(Exercise description)
Leaving out all pictures, transcribe exactly the lines between the line with "## CDR-H3 beside His62" and the last line of the records below, both included.

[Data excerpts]
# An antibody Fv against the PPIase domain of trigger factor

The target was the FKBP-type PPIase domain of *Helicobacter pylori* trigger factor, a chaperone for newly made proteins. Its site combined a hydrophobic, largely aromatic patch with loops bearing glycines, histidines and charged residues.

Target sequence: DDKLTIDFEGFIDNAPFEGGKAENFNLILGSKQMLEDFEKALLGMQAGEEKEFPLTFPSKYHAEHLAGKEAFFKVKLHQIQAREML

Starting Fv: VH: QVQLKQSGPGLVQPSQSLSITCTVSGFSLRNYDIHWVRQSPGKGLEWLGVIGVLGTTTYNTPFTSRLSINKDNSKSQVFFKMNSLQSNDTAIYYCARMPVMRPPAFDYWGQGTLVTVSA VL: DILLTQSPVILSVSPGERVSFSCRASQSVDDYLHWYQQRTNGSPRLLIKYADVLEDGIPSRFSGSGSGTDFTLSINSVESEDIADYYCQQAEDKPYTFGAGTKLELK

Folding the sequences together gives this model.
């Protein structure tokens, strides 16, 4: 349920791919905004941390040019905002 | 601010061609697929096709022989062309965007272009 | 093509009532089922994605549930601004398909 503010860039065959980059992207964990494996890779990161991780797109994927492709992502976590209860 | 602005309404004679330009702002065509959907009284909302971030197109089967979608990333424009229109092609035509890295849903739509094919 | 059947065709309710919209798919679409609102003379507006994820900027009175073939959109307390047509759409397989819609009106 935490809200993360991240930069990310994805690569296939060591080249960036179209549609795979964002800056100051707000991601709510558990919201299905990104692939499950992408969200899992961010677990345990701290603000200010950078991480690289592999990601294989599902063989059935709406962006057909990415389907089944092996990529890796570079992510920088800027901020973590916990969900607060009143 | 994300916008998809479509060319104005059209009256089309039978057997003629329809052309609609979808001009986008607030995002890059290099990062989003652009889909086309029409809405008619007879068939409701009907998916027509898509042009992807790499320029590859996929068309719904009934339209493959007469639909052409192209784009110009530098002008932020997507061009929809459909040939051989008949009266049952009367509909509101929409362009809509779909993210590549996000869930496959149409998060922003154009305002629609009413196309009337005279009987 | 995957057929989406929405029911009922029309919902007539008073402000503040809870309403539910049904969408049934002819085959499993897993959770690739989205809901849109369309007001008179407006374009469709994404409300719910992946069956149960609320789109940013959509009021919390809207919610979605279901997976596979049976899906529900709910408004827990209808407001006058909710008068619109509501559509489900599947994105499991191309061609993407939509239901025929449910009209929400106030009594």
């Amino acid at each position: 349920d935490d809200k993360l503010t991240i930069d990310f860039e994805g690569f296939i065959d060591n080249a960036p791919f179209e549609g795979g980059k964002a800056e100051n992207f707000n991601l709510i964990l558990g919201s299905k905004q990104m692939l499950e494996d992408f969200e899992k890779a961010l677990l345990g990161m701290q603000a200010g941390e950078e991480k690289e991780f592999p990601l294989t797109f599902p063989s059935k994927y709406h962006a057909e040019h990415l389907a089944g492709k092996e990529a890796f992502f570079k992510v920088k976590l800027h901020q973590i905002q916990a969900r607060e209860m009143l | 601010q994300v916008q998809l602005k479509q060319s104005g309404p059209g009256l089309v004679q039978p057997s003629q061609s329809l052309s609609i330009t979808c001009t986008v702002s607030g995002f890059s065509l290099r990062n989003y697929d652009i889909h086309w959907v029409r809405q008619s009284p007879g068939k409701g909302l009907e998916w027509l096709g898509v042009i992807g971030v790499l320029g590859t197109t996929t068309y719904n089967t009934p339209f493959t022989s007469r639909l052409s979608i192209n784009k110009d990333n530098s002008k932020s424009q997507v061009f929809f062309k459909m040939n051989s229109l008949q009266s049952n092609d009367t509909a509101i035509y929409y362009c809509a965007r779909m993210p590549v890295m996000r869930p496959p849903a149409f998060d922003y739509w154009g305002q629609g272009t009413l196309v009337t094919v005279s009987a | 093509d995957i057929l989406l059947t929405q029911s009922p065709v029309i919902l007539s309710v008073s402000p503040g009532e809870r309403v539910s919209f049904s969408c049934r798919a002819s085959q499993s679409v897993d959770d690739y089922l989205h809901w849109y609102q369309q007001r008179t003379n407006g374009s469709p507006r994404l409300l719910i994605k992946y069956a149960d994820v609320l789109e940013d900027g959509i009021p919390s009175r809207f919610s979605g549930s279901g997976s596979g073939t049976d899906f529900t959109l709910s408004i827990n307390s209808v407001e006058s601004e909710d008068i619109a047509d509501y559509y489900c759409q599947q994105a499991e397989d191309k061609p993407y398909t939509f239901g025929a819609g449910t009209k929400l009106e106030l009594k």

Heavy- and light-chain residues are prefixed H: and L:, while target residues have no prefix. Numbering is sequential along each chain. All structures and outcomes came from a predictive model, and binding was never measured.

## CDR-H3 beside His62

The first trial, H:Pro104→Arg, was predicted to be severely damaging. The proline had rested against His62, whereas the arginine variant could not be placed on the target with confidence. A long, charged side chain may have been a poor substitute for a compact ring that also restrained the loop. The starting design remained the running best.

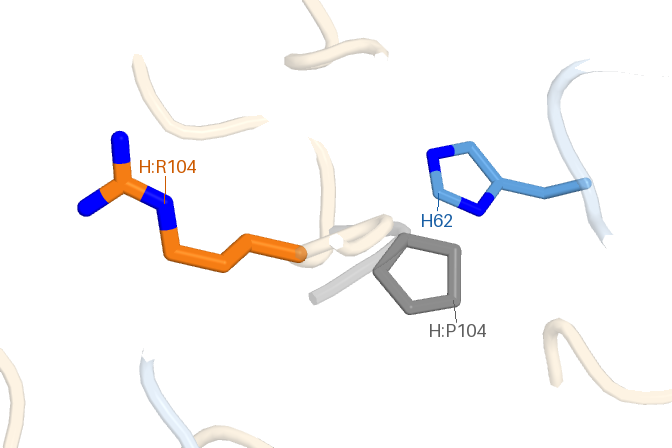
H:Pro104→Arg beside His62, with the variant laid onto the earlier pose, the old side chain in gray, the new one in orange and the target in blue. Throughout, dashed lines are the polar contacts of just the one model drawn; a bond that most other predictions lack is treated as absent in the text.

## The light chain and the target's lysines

(Output of the task)
## CDR-H3 beside His62

The first trial, H:Pro104→Arg, was predicted to be severely damaging. The proline had rested against His62, whereas the arginine variant could not be placed on the target with confidence. A long, charged side chain may have been a poor substitute for a compact ring that also restrained the loop. The starting design remained the running best.

H:Pro104→Arg beside His62, with the variant laid onto the earlier pose, the old side chain in gray, the new one in orange and the target in blue. Throughout, dashed lines are the polar contacts of just the one model drawn; a bond that most other predictions lack is treated as absent in the text.

## The light chain and the target's lysines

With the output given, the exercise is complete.